*Supplied information:*

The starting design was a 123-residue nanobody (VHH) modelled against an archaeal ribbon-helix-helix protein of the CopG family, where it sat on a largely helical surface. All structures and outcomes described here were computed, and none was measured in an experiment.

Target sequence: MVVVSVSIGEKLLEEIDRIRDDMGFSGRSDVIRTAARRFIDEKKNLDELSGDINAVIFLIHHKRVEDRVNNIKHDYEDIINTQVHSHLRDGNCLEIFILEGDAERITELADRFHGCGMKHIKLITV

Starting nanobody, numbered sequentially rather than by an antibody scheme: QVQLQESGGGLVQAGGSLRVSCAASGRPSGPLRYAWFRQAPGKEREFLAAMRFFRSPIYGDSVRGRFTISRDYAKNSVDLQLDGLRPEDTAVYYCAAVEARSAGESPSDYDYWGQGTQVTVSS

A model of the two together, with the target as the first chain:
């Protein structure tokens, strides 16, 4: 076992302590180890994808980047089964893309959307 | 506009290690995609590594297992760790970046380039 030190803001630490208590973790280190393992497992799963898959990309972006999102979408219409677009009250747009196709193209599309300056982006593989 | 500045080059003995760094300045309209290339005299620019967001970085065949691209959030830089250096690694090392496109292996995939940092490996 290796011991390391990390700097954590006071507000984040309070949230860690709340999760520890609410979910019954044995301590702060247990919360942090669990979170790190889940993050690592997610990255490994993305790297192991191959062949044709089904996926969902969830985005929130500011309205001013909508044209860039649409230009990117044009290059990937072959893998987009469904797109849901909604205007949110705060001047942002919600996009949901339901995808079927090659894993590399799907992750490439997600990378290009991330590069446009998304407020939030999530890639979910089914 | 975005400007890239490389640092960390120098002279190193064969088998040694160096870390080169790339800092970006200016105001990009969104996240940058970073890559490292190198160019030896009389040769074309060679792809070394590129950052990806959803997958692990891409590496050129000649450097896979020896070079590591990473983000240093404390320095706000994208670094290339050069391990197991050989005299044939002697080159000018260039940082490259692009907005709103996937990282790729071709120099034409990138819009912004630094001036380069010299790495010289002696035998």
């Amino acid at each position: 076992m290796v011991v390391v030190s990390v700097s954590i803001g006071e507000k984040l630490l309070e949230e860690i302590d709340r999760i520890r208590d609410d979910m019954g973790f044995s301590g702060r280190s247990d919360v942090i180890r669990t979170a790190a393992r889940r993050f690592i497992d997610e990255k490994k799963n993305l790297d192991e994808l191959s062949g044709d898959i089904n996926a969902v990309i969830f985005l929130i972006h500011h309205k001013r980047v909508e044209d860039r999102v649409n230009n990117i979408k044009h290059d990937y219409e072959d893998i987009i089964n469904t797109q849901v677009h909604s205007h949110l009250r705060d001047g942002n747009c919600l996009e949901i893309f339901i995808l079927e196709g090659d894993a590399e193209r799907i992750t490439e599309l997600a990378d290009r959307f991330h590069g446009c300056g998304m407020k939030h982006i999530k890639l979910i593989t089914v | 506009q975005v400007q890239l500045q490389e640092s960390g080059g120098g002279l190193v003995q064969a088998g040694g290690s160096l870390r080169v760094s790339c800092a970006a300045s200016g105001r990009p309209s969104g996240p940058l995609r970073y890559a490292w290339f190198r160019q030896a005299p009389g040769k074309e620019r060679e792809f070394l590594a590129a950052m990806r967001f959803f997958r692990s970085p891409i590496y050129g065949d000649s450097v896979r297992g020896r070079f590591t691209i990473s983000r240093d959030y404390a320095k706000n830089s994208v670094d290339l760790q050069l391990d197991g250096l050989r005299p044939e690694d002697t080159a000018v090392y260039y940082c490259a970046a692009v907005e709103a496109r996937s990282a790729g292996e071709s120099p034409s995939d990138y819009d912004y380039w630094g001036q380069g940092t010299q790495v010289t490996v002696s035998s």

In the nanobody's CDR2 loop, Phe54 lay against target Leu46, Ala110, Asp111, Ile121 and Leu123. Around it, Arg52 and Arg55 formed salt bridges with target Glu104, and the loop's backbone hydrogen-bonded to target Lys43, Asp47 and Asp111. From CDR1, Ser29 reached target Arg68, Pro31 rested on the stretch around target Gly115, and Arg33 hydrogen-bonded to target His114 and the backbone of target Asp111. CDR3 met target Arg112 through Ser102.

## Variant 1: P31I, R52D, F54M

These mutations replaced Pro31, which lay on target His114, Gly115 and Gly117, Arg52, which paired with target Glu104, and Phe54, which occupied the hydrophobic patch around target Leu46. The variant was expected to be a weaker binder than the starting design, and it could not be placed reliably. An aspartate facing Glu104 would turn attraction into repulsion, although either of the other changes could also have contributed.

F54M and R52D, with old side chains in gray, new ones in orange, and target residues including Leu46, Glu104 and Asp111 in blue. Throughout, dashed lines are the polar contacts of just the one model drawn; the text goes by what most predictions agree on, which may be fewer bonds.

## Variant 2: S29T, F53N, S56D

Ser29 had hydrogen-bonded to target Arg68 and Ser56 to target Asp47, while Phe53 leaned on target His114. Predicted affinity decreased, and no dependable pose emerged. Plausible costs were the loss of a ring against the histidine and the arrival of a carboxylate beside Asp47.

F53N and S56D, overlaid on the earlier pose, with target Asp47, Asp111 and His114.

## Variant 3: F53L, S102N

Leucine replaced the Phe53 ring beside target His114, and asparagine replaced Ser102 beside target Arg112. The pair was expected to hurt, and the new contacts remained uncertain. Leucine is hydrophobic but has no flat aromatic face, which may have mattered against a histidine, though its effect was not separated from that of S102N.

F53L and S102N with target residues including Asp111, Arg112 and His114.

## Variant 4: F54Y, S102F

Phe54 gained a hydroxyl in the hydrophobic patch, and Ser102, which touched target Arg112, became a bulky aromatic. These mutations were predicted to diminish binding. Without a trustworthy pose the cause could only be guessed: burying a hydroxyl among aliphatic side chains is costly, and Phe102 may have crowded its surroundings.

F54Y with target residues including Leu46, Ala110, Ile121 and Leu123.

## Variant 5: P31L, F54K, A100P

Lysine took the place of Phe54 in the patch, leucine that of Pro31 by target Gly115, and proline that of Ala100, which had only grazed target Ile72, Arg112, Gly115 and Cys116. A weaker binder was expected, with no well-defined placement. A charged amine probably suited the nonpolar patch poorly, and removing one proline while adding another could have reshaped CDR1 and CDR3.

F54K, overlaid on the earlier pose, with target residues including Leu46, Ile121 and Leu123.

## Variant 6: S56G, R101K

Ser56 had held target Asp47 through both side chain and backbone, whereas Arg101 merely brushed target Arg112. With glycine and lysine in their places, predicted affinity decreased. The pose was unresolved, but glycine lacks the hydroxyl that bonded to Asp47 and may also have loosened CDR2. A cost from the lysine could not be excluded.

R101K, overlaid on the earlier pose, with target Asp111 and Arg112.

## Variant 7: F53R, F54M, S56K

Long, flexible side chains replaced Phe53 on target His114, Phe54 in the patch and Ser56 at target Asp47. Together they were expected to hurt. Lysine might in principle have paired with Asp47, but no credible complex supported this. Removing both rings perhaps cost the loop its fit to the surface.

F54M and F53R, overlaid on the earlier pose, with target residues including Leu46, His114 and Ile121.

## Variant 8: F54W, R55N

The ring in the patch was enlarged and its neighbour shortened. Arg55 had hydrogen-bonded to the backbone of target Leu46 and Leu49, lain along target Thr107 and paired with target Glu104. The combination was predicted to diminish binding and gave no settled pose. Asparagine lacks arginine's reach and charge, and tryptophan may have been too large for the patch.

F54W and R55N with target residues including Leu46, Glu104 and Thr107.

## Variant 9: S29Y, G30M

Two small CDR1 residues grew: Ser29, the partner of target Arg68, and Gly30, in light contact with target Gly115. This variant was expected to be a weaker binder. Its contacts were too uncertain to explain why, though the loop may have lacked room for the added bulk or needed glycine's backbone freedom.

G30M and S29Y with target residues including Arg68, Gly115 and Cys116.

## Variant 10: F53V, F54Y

*Task item:*
Find and copy each line of the data where "earlier" is present.

*Solved problem:*
F53N and S56D, overlaid on the earlier pose, with target Asp47, Asp111 and His114.
F54K, overlaid on the earlier pose, with target residues including Leu46, Ile121 and Leu123.
R101K, overlaid on the earlier pose, with target Asp111 and Arg112.
F54M and F53R, overlaid on the earlier pose, with target residues including Leu46, His114 and Ile121.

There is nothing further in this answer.